Give the data again exactly, without its images.
========
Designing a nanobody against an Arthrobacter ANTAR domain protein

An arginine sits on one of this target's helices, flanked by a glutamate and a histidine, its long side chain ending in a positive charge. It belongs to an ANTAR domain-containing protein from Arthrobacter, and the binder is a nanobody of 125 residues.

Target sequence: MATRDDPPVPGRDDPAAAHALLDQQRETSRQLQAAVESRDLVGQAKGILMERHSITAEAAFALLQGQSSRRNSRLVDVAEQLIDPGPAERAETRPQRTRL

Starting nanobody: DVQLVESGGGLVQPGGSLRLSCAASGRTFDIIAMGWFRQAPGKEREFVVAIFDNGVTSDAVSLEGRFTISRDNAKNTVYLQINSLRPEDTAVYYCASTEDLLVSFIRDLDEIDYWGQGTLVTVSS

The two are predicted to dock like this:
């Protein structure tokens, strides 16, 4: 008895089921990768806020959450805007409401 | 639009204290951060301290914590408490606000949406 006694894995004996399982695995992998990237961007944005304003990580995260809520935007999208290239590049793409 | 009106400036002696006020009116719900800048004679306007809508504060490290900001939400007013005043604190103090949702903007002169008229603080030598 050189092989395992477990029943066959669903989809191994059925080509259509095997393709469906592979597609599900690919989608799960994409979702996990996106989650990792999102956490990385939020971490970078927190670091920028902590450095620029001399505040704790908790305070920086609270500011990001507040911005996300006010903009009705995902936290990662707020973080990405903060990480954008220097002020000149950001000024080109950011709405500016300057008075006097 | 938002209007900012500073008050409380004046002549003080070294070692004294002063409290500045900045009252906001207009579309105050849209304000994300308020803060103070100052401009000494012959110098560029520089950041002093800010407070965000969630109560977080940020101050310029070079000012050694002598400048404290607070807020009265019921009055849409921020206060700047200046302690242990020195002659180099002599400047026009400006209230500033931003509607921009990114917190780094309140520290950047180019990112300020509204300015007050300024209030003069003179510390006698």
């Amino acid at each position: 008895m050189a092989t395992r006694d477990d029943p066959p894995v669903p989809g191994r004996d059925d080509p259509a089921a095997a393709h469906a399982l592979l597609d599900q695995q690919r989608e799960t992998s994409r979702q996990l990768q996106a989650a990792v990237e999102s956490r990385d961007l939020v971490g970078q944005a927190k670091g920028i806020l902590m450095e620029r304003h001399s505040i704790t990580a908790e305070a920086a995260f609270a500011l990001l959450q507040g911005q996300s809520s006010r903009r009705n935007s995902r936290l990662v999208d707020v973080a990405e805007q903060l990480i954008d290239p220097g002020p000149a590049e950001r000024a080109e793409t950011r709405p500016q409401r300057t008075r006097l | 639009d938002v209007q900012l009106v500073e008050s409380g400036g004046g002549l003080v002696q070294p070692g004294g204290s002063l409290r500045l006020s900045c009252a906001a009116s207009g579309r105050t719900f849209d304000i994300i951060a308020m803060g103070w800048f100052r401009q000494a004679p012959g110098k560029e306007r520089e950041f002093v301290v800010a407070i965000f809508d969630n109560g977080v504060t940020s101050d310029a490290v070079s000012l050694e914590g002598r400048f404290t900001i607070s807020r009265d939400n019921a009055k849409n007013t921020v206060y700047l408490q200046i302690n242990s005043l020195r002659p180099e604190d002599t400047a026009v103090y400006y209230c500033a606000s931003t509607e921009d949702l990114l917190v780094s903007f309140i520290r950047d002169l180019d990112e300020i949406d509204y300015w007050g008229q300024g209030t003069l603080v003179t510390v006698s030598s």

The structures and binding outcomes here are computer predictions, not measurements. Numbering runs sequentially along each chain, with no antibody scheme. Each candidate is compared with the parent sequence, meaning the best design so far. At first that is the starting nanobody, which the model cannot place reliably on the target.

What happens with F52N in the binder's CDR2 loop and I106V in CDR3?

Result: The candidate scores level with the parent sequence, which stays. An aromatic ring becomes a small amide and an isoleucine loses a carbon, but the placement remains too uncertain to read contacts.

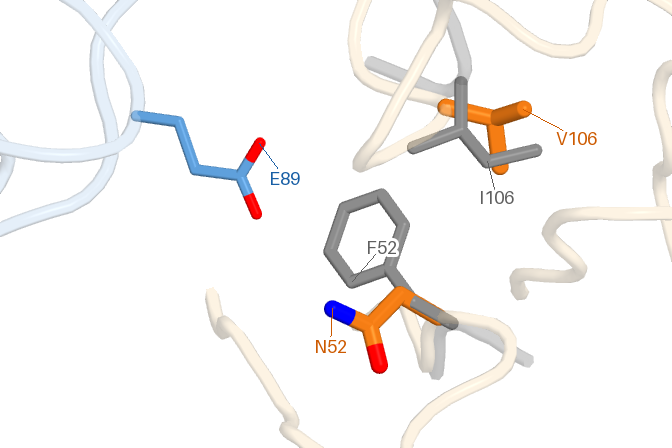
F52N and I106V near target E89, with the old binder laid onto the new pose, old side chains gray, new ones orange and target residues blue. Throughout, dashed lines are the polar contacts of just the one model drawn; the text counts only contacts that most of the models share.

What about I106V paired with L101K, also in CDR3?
========
■ Response to the task ■
Designing a nanobody against an Arthrobacter ANTAR domain protein

An arginine sits on one of this target's helices, flanked by a glutamate and a histidine, its long side chain ending in a positive charge. It belongs to an ANTAR domain-containing protein from Arthrobacter, and the binder is a nanobody of 125 residues.

Target sequence: MATRDDPPVPGRDDPAAAHALLDQQRETSRQLQAAVESRDLVGQAKGILMERHSITAEAAFALLQGQSSRRNSRLVDVAEQLIDPGPAERAETRPQRTRL

Starting nanobody: DVQLVESGGGLVQPGGSLRLSCAASGRTFDIIAMGWFRQAPGKEREFVVAIFDNGVTSDAVSLEGRFTISRDNAKNTVYLQINSLRPEDTAVYYCASTEDLLVSFIRDLDEIDYWGQGTLVTVSS

The two are predicted to dock like this:
């Protein structure tokens, strides 16, 4: 008895089921990768806020959450805007409401 | 639009204290951060301290914590408490606000949406 006694894995004996399982695995992998990237961007944005304003990580995260809520935007999208290239590049793409 | 009106400036002696006020009116719900800048004679306007809508504060490290900001939400007013005043604190103090949702903007002169008229603080030598 050189092989395992477990029943066959669903989809191994059925080509259509095997393709469906592979597609599900690919989608799960994409979702996990996106989650990792999102956490990385939020971490970078927190670091920028902590450095620029001399505040704790908790305070920086609270500011990001507040911005996300006010903009009705995902936290990662707020973080990405903060990480954008220097002020000149950001000024080109950011709405500016300057008075006097 | 938002209007900012500073008050409380004046002549003080070294070692004294002063409290500045900045009252906001207009579309105050849209304000994300308020803060103070100052401009000494012959110098560029520089950041002093800010407070965000969630109560977080940020101050310029070079000012050694002598400048404290607070807020009265019921009055849409921020206060700047200046302690242990020195002659180099002599400047026009400006209230500033931003509607921009990114917190780094309140520290950047180019990112300020509204300015007050300024209030003069003179510390006698």
């Amino acid at each position: 008895m050189a092989t395992r006694d477990d029943p066959p894995v669903p989809g191994r004996d059925d080509p259509a089921a095997a393709h469906a399982l592979l597609d599900q695995q690919r989608e799960t992998s994409r979702q996990l990768q996106a989650a990792v990237e999102s956490r990385d961007l939020v971490g970078q944005a927190k670091g920028i806020l902590m450095e620029r304003h001399s505040i704790t990580a908790e305070a920086a995260f609270a500011l990001l959450q507040g911005q996300s809520s006010r903009r009705n935007s995902r936290l990662v999208d707020v973080a990405e805007q903060l990480i954008d290239p220097g002020p000149a590049e950001r000024a080109e793409t950011r709405p500016q409401r300057t008075r006097l | 639009d938002v209007q900012l009106v500073e008050s409380g400036g004046g002549l003080v002696q070294p070692g004294g204290s002063l409290r500045l006020s900045c009252a906001a009116s207009g579309r105050t719900f849209d304000i994300i951060a308020m803060g103070w800048f100052r401009q000494a004679p012959g110098k560029e306007r520089e950041f002093v301290v800010a407070i965000f809508d969630n109560g977080v504060t940020s101050d310029a490290v070079s000012l050694e914590g002598r400048f404290t900001i607070s807020r009265d939400n019921a009055k849409n007013t921020v206060y700047l408490q200046i302690n242990s005043l020195r002659p180099e604190d002599t400047a026009v103090y400006y209230c500033a606000s931003t509607e921009d949702l990114l917190v780094s903007f309140i520290r950047d002169l180019d990112e300020i949406d509204y300015w007050g008229q300024g209030t003069l603080v003179t510390v006698s030598s």

The structures and binding outcomes here are computer predictions, not measurements. Numbering runs sequentially along each chain, with no antibody scheme. Each candidate is compared with the parent sequence, meaning the best design so far. At first that is the starting nanobody, which the model cannot place reliably on the target.

What happens with F52N in the binder's CDR2 loop and I106V in CDR3?

Result: The candidate scores level with the parent sequence, which stays. An aromatic ring becomes a small amide and an isoleucine loses a carbon, but the placement remains too uncertain to read contacts.

F52N and I106V near target E89, with the old binder laid onto the new pose, old side chains gray, new ones orange and target residues blue. Throughout, dashed lines are the polar contacts of just the one model drawn; the text counts only contacts that most of the models share.

What about I106V paired with L101K, also in CDR3?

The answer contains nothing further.